**What you have to do**
The answer must be every line of the records in which the string "QVQLVQSGAEVKKPGASVKVSCKAFGYTFTRSFIHWVRQAPGQGLEWVGWIRAAIGITNYAQKFQGRVTMTRDTSISTAYMELSRLRSDDTAVYYCARGIGQWDEMDIWGQGTMVTVSS" appears.

**Records shown**
○ ○ ○ ○ ○ ○ ○
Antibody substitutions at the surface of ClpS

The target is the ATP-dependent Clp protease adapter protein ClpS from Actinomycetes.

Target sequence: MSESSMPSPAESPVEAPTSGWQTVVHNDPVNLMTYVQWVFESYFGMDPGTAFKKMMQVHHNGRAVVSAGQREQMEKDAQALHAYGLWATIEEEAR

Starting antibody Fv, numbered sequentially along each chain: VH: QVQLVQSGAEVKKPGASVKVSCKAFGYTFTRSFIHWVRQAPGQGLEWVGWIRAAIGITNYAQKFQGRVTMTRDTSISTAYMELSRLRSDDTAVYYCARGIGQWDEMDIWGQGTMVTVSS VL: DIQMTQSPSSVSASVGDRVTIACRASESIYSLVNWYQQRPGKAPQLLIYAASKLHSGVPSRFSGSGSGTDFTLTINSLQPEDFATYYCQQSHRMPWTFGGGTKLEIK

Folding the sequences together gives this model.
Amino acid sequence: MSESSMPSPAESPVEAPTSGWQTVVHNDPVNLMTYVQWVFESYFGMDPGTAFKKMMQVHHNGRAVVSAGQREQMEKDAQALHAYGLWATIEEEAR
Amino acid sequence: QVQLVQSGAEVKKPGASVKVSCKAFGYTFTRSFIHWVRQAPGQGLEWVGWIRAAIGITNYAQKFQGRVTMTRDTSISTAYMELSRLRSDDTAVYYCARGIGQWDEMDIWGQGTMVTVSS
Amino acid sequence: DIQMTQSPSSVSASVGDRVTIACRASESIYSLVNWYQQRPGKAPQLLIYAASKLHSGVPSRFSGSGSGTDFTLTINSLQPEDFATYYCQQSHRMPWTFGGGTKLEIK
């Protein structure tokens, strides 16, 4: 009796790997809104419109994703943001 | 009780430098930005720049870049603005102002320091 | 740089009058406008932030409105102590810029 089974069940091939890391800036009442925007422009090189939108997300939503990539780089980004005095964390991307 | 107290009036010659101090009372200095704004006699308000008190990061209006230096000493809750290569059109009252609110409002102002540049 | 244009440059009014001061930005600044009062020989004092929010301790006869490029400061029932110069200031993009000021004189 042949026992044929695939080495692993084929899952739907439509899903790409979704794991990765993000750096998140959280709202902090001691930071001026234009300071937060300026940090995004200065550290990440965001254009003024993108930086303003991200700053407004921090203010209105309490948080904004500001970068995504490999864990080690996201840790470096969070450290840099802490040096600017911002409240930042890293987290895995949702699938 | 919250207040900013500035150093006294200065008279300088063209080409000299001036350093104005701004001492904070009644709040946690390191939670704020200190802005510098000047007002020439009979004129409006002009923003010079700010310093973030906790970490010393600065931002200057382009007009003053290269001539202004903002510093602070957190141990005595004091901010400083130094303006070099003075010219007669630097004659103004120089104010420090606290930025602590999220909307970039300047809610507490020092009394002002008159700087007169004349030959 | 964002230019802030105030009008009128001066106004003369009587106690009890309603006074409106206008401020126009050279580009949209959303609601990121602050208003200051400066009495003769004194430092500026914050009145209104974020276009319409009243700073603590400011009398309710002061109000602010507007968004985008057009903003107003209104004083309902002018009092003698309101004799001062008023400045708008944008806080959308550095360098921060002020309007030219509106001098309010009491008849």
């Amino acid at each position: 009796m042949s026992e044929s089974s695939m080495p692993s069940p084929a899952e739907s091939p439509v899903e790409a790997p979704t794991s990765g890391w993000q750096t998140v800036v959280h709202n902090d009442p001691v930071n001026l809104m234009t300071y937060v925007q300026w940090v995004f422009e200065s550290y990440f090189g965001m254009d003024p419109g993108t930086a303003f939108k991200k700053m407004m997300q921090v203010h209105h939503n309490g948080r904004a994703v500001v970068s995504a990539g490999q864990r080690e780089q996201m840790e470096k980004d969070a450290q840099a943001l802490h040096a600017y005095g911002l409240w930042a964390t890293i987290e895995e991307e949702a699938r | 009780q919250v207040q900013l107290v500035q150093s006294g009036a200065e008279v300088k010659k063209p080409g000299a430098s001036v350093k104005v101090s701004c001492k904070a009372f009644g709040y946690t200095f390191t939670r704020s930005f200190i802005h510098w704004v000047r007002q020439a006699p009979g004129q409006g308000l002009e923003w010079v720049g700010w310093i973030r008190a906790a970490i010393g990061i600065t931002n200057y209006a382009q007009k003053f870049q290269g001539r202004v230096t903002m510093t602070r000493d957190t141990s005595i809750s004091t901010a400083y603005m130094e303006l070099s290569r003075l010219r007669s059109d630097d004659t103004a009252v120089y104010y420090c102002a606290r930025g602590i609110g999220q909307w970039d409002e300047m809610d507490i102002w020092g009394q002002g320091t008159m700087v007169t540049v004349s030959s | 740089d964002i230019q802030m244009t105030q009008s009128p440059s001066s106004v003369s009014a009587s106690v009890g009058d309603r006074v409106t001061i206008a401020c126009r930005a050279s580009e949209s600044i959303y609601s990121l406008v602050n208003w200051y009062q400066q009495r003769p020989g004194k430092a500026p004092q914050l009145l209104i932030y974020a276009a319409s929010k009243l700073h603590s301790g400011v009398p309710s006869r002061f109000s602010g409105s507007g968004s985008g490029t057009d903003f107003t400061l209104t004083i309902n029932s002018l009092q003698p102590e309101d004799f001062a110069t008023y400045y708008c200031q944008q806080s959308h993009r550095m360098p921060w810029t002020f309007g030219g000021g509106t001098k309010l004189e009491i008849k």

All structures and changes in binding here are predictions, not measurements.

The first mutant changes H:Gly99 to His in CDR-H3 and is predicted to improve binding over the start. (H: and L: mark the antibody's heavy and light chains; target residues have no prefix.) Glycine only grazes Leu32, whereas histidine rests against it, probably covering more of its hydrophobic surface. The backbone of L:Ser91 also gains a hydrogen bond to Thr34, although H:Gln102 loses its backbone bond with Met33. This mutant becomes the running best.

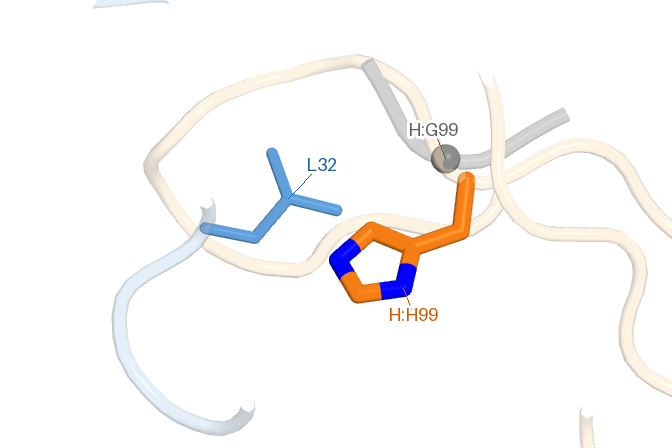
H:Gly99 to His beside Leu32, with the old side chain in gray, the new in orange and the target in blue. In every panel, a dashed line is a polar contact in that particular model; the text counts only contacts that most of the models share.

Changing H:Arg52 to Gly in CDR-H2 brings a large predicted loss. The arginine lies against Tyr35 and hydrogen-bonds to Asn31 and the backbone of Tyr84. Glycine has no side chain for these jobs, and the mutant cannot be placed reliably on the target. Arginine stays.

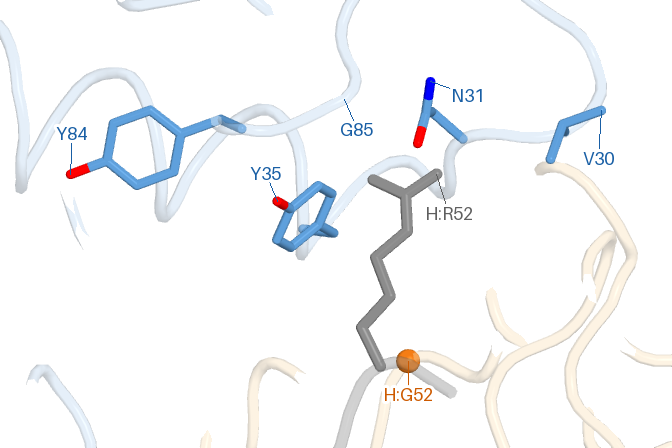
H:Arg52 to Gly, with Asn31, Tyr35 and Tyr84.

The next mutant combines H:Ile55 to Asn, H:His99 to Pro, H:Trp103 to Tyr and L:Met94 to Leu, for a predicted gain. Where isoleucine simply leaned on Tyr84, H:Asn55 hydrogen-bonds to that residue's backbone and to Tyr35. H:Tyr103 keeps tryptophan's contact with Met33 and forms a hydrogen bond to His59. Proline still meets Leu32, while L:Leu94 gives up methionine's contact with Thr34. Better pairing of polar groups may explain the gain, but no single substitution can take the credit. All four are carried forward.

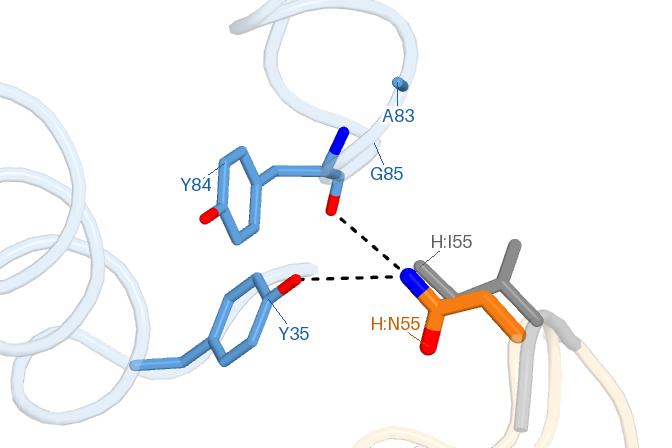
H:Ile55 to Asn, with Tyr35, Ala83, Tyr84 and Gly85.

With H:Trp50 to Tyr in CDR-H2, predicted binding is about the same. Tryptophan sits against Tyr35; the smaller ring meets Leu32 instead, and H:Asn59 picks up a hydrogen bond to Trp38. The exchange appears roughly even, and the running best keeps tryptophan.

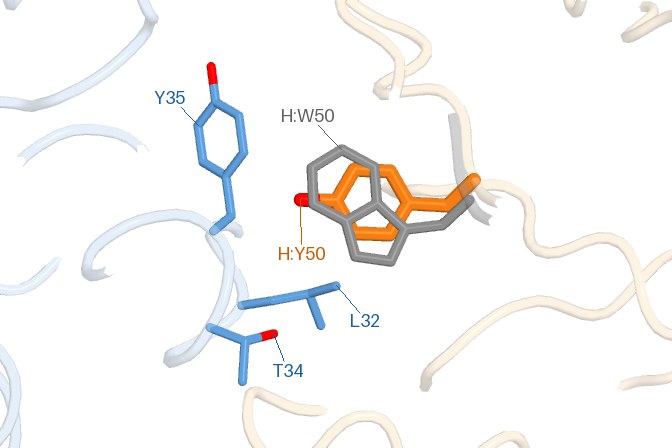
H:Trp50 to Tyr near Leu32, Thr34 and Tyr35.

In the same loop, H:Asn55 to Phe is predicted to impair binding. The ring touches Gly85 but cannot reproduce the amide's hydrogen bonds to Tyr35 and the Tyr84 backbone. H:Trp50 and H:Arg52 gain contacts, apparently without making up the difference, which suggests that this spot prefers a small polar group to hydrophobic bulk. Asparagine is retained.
○ ○ ○ ○ ○ ○ ○
**Result of this exercise**
Starting antibody Fv, numbered sequentially along each chain: VH: QVQLVQSGAEVKKPGASVKVSCKAFGYTFTRSFIHWVRQAPGQGLEWVGWIRAAIGITNYAQKFQGRVTMTRDTSISTAYMELSRLRSDDTAVYYCARGIGQWDEMDIWGQGTMVTVSS VL: DIQMTQSPSSVSASVGDRVTIACRASESIYSLVNWYQQRPGKAPQLLIYAASKLHSGVPSRFSGSGSGTDFTLTINSLQPEDFATYYCQQSHRMPWTFGGGTKLEIK
Amino acid sequence: QVQLVQSGAEVKKPGASVKVSCKAFGYTFTRSFIHWVRQAPGQGLEWVGWIRAAIGITNYAQKFQGRVTMTRDTSISTAYMELSRLRSDDTAVYYCARGIGQWDEMDIWGQGTMVTVSS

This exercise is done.